The p110γ, p110δ, and p110β isoforms differentially contribute to ROS production by neutrophils

P110β is not highly expressed in lymphocytes, but plays a significant role in the response by neutrophils to immune complexes composed of IgG and a bound antigen⁹. Previous work had identified distinct roles for p110γ and p110δ in neutrophils stimulated with a GPCR ligand (fMLP). The initial pulse of PIP3 production is provided only by p110γ followed by more sustained production of PIP₃ which is p110δ-dependent (but absent in without the initial activation of p110γ)¹⁰. The p110δ-dependent pulse was required to trigger reactive oxygen species (ROS) by the NADPH oxidase. The unique requirement for p110β in the context of the FcγR signaling is explained by the concurrent production of leukotriene B4. Together, FcγR and the leukotriene receptor BLT1 depend on p110β to generate a sustained signal that results in ROS generation, whereas short-term BLT1 signaling is more dependent on p110γ. Dual inhibition of p110β and p110δ revealed some overlap in function between these kinases in this context, but p110β was dominant. These data suggest that p110β may be particularly well adapted to integrate concurrent signals from tyrosine kinase and GPCR linked receptors.

Perspective.

Together, these studies are beginning to delineate unique, and often non-redundant and cell-type specific roles for each of the four class I PI3Ks in immune responses. Inhibition of p110α by itself is unlikely to have a significant effect on immunity. However, dual inhibition of p110δ and p110γ, p110δ and p110α, or indeed p110δ and p110β, can act synergistically to profoundly block T cell development, B cell development, humoral immunity and the activation of neutrophils by immune complexes. These studies may inspire the use of dual specific inhibitors to block diseases and malignancies involving these cell types, but also caution against the unintended effect of pan-specific PI3K inhibitors on immunity.

Figure 1.

A. Both p110α and p110δ are engaged by the pre-BCR or mature BCR in absence of acute agonistic stimulation by antigen. By contrast, inhibition of p110δ, but not p110α, blocks Akt-phosphorylation and B cell proliferation in response to clustering of the BCR.
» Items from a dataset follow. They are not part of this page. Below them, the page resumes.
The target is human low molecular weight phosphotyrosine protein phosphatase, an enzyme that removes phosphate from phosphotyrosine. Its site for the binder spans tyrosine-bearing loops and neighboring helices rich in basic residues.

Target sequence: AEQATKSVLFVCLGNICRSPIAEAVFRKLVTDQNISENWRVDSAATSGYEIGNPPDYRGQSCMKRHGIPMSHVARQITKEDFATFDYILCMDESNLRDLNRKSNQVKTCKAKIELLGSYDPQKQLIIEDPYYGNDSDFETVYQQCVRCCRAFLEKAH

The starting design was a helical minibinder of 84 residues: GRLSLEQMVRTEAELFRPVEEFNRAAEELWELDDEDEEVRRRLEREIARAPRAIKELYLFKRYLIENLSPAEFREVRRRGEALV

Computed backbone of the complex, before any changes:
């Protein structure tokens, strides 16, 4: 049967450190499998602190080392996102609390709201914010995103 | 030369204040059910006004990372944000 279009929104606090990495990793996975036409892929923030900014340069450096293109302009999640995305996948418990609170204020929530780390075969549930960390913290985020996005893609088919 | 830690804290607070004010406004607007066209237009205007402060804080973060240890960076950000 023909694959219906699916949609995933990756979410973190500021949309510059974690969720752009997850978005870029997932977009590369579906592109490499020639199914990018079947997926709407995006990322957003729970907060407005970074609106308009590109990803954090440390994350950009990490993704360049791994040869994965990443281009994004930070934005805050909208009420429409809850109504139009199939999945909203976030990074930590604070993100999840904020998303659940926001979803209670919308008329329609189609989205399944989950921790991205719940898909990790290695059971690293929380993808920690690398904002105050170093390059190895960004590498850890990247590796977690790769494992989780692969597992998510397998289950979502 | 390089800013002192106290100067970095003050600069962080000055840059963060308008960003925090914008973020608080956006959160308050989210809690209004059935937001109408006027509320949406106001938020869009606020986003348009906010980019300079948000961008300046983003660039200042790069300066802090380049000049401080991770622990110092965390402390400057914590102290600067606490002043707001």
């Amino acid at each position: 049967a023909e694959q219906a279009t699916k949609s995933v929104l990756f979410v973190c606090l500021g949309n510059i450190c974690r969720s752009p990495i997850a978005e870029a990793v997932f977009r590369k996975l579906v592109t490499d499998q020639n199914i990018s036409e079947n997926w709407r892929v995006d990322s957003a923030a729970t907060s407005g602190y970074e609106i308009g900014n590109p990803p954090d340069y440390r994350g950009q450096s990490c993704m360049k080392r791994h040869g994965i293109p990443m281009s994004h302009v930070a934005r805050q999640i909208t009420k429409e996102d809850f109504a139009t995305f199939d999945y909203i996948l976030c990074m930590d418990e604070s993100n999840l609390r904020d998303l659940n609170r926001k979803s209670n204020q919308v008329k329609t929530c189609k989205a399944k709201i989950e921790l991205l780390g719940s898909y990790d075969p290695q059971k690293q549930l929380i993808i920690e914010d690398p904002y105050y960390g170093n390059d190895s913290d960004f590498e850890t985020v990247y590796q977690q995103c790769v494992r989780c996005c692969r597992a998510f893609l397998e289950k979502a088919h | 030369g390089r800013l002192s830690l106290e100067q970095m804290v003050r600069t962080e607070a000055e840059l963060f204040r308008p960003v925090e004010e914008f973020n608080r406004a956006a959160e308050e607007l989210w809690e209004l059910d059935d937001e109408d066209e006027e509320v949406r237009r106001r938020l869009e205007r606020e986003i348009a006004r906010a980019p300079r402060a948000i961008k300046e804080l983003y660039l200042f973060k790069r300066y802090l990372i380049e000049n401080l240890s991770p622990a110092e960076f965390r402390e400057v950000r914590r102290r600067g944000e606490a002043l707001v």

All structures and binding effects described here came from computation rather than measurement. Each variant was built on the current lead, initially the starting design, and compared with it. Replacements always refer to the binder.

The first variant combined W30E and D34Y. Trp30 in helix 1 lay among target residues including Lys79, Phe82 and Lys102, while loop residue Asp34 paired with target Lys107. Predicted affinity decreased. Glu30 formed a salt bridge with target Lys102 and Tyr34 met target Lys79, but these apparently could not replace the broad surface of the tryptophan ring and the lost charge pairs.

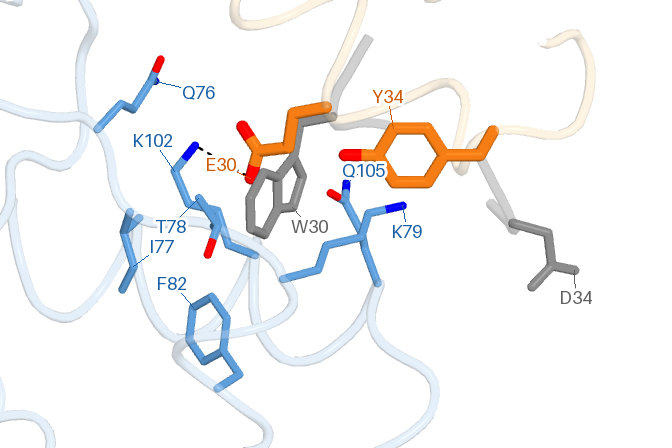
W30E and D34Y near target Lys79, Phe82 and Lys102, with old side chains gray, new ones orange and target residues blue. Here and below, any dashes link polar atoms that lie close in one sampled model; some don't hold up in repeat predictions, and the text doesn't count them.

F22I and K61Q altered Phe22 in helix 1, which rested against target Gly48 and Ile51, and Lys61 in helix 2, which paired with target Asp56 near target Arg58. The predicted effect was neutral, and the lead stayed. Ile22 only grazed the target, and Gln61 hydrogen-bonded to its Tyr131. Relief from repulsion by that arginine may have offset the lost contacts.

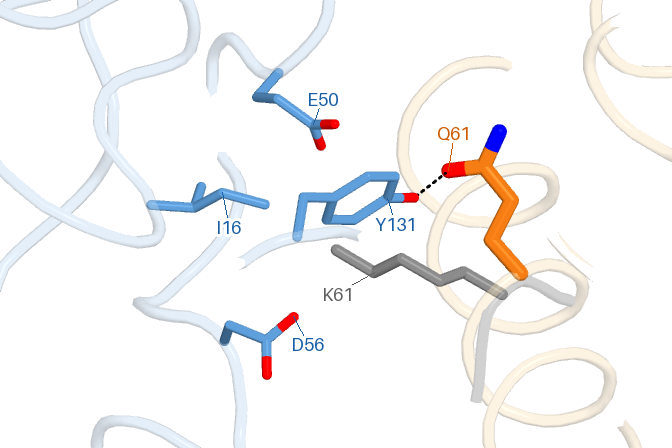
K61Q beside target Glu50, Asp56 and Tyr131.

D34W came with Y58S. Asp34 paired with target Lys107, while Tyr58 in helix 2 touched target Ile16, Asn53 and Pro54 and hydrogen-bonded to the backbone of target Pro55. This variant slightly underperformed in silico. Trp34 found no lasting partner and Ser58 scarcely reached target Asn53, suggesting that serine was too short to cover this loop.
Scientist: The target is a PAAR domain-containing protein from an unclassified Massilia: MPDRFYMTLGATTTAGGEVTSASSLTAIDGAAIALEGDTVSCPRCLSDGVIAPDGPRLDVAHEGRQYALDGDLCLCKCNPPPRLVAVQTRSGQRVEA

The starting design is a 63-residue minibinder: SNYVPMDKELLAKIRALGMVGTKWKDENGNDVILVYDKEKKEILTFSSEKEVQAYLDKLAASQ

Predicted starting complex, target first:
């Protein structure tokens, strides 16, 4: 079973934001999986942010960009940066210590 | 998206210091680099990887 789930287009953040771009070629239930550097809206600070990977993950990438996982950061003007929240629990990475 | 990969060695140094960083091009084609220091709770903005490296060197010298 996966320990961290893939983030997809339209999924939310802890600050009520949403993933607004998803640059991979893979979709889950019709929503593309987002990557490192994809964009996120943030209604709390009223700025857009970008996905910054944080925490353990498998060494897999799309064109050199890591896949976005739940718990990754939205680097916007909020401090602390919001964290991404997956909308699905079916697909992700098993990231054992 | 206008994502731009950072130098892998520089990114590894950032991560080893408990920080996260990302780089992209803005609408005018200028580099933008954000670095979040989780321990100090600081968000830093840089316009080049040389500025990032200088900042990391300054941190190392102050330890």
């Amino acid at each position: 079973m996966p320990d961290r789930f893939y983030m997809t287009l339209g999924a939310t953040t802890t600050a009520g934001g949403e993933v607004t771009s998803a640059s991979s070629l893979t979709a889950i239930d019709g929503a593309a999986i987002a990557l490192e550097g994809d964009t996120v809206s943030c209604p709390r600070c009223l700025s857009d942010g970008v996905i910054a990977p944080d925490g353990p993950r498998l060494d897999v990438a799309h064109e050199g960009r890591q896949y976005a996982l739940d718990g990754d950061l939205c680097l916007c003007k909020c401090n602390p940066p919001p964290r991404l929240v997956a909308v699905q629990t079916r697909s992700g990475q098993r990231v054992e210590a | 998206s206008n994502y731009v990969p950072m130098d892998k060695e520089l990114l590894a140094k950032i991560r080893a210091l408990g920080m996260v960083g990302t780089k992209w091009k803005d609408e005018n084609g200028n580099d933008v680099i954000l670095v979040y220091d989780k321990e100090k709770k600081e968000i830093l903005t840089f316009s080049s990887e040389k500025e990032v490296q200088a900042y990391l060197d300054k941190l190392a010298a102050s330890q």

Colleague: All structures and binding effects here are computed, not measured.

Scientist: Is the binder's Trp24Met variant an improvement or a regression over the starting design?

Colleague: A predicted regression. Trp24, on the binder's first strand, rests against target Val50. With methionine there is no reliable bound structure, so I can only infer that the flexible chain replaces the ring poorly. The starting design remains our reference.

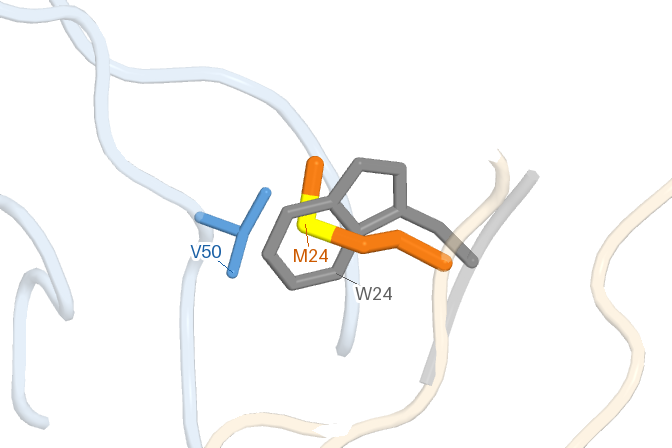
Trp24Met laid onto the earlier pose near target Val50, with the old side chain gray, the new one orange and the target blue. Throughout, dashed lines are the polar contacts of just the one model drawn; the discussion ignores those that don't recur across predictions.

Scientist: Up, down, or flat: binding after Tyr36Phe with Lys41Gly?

B. In T cells, both the pre-TCR and mature TCR signal primarily via p110δ, whereas chemokines stimulate the activity of p110γ via the activation of GPCRs such as CXCR4. During T cell development, PIP3 generated via either of these pathways is required. In mature T cells, the TCR and chemokine receptors contribute non-redundantly to processes requiring the activation of PI3K.
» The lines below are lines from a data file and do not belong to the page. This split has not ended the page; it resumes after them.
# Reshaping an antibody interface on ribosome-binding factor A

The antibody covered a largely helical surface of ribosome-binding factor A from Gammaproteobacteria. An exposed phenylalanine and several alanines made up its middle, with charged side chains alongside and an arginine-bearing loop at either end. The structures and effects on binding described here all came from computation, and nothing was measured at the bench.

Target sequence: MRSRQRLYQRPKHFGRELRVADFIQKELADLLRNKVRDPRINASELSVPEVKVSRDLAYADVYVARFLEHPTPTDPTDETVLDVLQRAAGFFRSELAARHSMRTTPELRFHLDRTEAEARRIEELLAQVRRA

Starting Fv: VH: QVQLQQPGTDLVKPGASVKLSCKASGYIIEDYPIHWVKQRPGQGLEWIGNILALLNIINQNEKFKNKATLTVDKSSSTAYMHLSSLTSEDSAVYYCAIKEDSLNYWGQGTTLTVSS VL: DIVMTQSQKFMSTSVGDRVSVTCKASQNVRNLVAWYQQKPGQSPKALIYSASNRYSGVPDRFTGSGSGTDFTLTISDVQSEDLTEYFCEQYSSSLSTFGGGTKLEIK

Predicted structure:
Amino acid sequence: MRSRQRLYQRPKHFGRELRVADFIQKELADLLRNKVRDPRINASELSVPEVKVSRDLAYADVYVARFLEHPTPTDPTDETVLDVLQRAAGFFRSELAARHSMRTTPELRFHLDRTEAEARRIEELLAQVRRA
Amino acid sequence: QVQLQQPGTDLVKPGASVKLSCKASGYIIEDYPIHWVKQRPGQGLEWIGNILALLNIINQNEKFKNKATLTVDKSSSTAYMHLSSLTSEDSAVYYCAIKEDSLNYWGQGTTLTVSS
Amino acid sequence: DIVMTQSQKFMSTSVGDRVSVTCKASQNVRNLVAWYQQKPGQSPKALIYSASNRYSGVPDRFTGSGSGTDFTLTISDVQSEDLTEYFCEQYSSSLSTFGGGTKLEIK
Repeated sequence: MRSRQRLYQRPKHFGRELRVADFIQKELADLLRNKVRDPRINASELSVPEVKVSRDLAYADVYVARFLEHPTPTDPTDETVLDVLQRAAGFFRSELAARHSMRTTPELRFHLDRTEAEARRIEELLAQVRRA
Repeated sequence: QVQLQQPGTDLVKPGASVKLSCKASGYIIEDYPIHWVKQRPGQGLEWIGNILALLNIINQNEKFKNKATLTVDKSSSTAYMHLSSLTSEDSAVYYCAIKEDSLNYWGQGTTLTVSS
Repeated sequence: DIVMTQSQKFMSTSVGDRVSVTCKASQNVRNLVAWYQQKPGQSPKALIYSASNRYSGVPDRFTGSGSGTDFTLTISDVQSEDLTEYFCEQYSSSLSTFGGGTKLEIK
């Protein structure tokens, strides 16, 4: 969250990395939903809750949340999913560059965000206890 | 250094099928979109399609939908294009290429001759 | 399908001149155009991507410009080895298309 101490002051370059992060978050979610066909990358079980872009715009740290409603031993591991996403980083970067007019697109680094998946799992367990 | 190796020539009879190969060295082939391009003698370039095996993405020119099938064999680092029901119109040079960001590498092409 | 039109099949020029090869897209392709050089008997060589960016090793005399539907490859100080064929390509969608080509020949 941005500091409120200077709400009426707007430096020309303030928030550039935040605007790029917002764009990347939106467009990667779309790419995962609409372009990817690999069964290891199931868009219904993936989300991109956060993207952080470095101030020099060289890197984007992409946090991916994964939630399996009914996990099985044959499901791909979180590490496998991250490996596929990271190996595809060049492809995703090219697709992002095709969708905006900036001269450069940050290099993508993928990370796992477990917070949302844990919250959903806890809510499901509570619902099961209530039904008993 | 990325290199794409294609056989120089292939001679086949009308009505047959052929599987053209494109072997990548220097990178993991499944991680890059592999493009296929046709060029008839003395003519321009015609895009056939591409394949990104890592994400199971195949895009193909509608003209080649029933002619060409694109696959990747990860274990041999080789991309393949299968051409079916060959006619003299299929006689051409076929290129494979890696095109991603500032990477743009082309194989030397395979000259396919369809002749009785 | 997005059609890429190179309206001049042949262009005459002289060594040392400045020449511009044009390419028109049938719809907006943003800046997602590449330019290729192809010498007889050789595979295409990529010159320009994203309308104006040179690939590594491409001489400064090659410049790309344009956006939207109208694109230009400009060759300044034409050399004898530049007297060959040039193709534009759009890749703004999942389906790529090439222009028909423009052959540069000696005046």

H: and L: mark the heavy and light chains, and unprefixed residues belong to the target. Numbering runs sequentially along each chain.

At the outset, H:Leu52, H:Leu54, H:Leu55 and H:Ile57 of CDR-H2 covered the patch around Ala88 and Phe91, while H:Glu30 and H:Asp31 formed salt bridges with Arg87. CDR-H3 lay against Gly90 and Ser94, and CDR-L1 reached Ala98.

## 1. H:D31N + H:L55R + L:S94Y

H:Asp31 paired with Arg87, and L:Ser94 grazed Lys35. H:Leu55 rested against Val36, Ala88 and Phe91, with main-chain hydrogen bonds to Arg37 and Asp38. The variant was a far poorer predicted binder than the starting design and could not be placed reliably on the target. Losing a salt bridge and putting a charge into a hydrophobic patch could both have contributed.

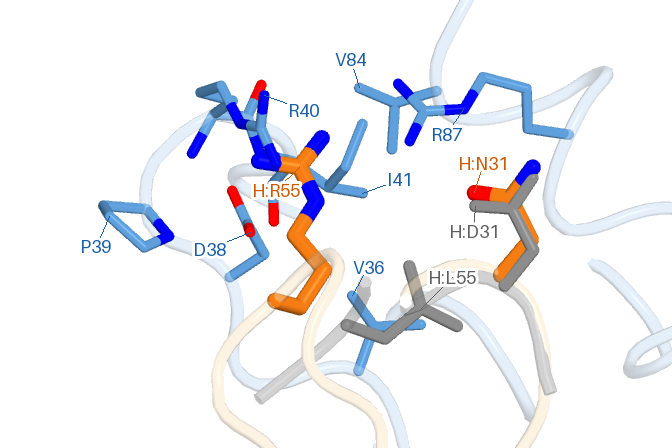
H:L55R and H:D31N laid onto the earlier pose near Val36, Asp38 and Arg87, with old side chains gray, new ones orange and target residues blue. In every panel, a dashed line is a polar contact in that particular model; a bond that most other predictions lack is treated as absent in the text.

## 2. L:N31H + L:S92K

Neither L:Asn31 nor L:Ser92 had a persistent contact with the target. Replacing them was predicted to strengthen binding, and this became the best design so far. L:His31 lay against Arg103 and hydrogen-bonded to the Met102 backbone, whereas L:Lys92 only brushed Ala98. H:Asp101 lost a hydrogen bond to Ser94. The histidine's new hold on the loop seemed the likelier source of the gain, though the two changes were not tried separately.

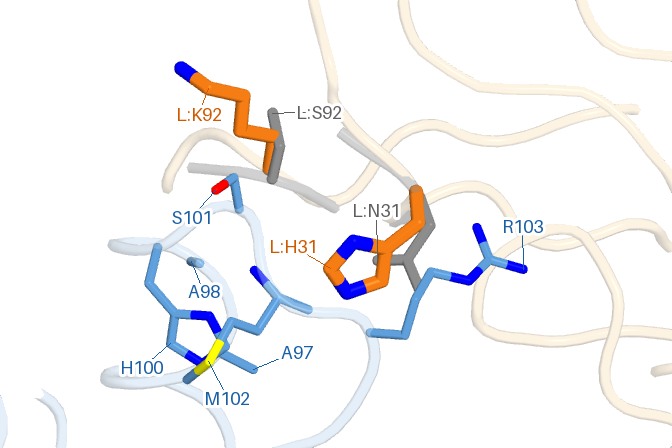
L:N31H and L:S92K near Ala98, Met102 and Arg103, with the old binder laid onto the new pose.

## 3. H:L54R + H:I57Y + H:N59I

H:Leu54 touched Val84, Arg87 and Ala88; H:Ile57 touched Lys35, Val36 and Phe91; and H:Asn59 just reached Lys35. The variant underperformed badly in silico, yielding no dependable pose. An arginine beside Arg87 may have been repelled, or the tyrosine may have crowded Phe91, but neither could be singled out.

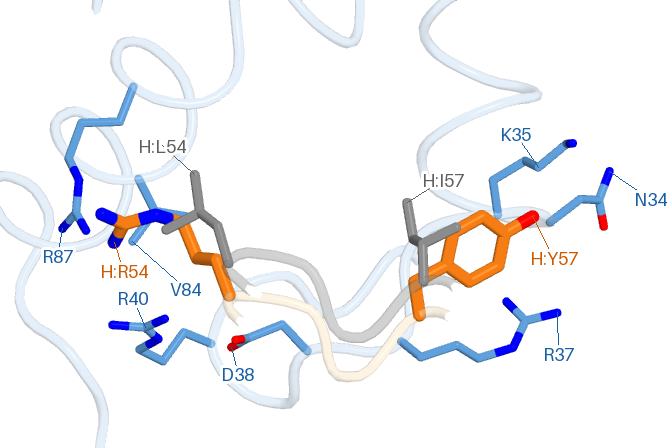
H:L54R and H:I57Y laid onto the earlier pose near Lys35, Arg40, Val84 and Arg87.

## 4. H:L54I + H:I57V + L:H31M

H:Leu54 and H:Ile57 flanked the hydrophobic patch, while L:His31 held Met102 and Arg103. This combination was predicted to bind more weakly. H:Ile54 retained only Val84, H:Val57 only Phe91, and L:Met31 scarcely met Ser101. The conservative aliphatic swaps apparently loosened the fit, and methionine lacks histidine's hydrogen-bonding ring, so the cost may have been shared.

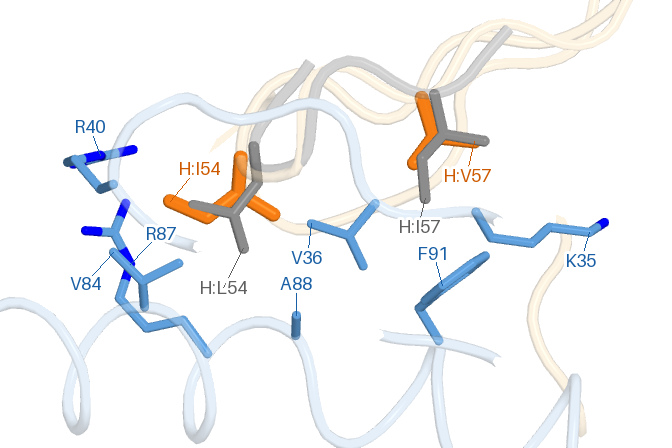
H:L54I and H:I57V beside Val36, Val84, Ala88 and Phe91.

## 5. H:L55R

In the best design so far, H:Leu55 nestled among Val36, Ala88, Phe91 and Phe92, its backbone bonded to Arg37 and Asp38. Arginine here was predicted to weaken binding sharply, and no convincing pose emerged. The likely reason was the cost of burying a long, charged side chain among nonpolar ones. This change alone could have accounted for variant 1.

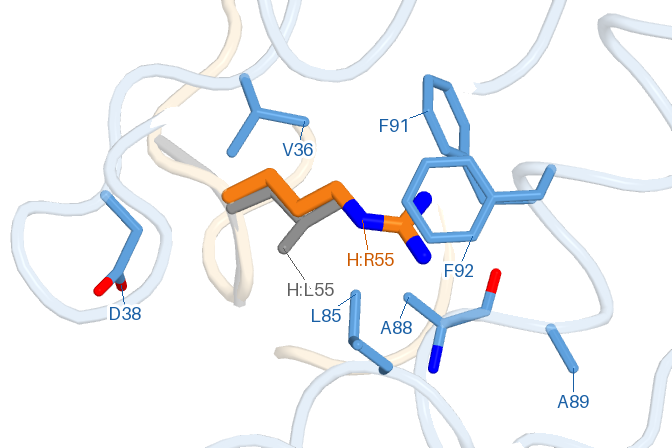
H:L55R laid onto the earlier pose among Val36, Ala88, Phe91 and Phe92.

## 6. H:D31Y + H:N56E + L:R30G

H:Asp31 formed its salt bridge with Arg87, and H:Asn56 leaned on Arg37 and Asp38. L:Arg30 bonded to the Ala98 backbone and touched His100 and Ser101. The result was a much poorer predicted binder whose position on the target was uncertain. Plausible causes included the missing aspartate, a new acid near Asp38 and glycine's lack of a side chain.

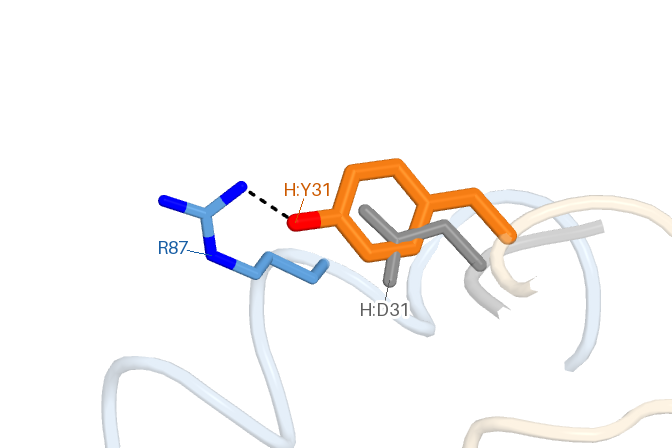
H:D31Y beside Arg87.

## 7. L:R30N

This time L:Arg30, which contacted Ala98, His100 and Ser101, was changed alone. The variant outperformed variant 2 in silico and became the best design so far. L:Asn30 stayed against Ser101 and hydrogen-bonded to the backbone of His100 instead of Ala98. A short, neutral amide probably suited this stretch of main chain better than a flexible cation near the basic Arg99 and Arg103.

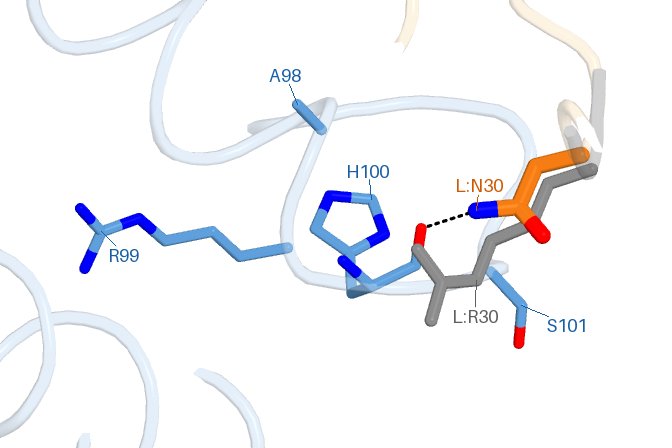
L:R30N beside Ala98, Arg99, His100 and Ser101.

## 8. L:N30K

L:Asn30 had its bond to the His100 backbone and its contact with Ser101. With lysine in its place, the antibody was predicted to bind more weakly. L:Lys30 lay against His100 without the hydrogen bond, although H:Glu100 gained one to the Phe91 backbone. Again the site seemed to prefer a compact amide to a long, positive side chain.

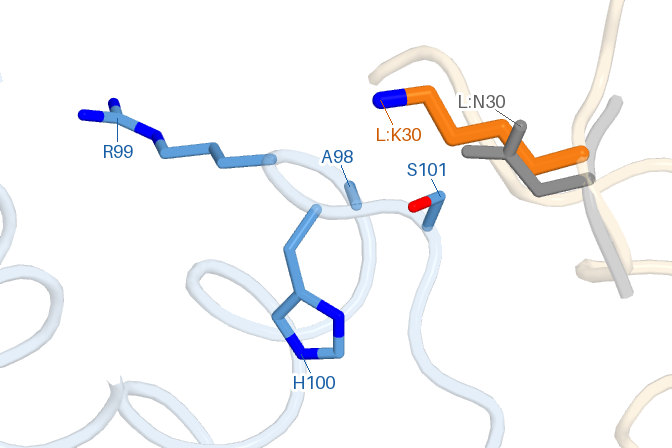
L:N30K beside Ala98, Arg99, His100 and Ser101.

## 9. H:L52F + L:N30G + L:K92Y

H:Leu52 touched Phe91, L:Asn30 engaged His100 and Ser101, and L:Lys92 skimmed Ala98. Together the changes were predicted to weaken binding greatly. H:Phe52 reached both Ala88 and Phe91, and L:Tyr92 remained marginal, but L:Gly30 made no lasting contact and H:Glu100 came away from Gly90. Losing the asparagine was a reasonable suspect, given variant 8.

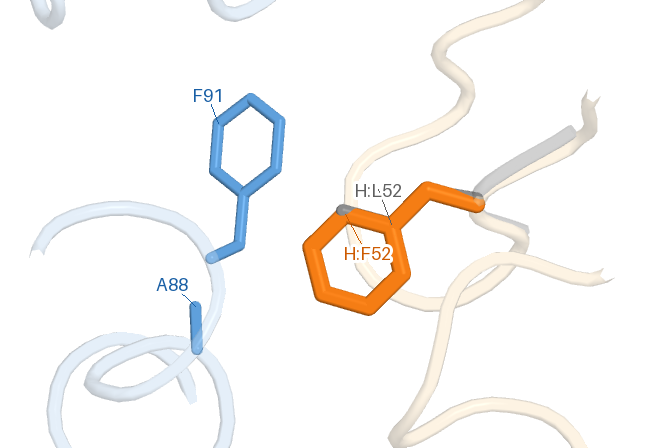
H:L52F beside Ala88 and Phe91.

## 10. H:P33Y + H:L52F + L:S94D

C. In primed neutrophils stimulated with the bacteria-derived formylated tripeptide fMLP, and initial burst of p110γ-generated PIP3 is followed by a more sustained burst of p110δ-dependent PIP₃. It is not clear how p110δ becomes activated after GPCR engagement.

D. The engagement of the FcγR by antibody-antigen complexes stimulates a complex autocrine route that involving LTB₄ and the GPCR BLT1. Together, these engage p110β which is uniquely positioned to respond effectively to both tyrosine kinase and GPCR signals.